**TO DO:**
Lines with "bonded" in them are to be located in the listing below and copied.

**EXERCISE MATERIAL:**
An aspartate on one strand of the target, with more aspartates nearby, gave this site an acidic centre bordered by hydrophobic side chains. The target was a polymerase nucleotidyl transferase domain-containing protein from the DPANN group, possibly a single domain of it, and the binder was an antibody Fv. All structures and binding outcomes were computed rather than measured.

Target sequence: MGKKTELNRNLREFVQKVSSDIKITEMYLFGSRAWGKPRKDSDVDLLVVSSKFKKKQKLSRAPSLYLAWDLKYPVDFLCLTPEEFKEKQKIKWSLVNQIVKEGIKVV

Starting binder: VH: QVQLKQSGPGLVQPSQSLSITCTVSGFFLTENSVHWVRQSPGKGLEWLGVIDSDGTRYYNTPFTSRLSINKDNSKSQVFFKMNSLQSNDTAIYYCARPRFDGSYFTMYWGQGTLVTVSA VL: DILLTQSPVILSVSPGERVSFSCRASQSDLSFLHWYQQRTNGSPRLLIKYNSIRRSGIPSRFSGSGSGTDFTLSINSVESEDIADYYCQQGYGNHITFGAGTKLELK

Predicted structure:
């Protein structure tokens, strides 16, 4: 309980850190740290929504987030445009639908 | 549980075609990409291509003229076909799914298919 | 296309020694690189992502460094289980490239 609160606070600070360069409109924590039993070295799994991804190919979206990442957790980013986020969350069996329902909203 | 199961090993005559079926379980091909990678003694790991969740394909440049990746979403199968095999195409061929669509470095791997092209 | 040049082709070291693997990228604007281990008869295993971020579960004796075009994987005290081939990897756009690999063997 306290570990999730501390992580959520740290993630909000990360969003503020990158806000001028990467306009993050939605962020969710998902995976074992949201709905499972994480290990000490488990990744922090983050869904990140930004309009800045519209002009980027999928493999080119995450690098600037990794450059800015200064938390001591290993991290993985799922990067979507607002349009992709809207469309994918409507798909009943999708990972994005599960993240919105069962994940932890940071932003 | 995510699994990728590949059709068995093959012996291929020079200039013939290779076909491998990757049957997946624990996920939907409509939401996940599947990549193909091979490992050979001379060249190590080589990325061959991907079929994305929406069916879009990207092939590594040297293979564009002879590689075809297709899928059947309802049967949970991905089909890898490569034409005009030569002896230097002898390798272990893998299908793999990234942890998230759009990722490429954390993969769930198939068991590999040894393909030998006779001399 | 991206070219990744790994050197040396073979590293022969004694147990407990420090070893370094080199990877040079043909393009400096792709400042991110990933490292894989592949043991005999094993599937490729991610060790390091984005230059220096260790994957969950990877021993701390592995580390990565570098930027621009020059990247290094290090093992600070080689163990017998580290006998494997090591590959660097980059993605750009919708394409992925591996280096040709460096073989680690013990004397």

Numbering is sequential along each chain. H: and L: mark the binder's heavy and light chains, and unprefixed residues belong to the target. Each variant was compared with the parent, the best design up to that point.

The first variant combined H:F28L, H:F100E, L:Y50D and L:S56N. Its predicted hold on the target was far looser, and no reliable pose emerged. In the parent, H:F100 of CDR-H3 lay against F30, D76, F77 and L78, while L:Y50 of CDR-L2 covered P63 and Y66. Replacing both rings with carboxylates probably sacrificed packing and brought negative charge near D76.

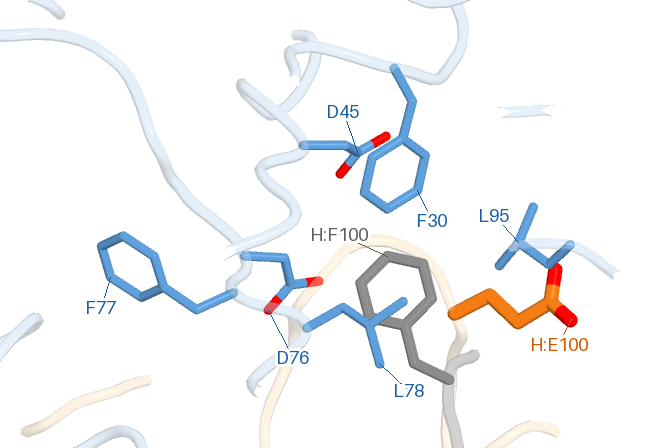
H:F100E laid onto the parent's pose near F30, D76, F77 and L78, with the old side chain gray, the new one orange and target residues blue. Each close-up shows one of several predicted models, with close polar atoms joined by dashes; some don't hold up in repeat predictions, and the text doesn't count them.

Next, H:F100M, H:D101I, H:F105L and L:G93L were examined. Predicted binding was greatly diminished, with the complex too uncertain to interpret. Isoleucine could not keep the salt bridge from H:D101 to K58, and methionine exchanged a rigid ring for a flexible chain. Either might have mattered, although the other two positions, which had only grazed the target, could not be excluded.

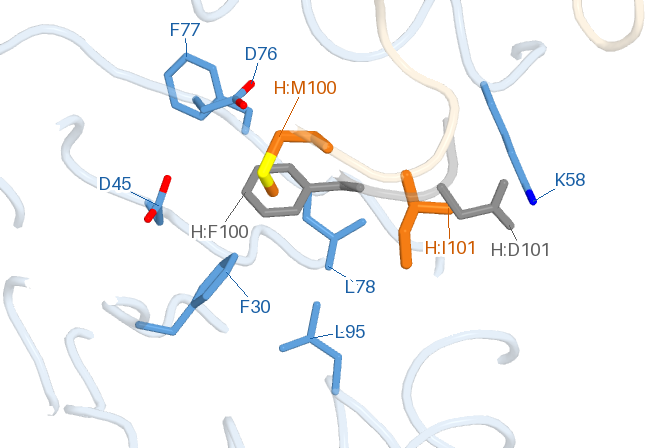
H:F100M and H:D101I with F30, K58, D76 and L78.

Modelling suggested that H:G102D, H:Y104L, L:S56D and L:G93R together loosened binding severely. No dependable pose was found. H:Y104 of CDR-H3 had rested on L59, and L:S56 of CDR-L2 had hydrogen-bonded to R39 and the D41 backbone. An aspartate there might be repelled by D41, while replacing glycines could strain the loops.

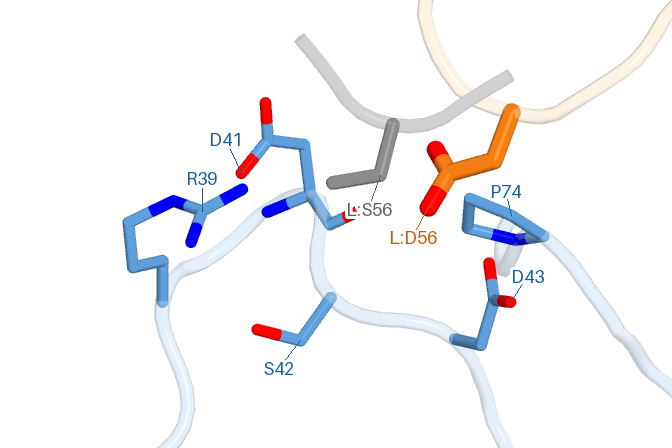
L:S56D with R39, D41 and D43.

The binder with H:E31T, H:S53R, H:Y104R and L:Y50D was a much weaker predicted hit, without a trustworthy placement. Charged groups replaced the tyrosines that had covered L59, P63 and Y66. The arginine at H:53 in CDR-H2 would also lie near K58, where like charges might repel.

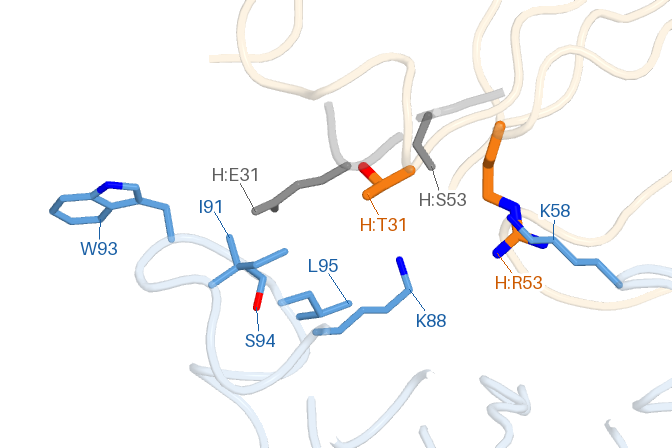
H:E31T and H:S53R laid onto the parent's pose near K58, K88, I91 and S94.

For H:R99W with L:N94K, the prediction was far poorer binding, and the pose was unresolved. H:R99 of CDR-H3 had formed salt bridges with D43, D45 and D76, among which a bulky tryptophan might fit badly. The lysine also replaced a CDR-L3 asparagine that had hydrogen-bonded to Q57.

**OUTPUT BELOW:**
Modelling suggested that H:G102D, H:Y104L, L:S56D and L:G93R together loosened binding severely. No dependable pose was found. H:Y104 of CDR-H3 had rested on L59, and L:S56 of CDR-L2 had hydrogen-bonded to R39 and the D41 backbone. An aspartate there might be repelled by D41, while replacing glycines could strain the loops.
For H:R99W with L:N94K, the prediction was far poorer binding, and the pose was unresolved. H:R99 of CDR-H3 had formed salt bridges with D43, D45 and D76, among which a bulky tryptophan might fit badly. The lysine also replaced a CDR-L3 asparagine that had hydrogen-bonded to Q57.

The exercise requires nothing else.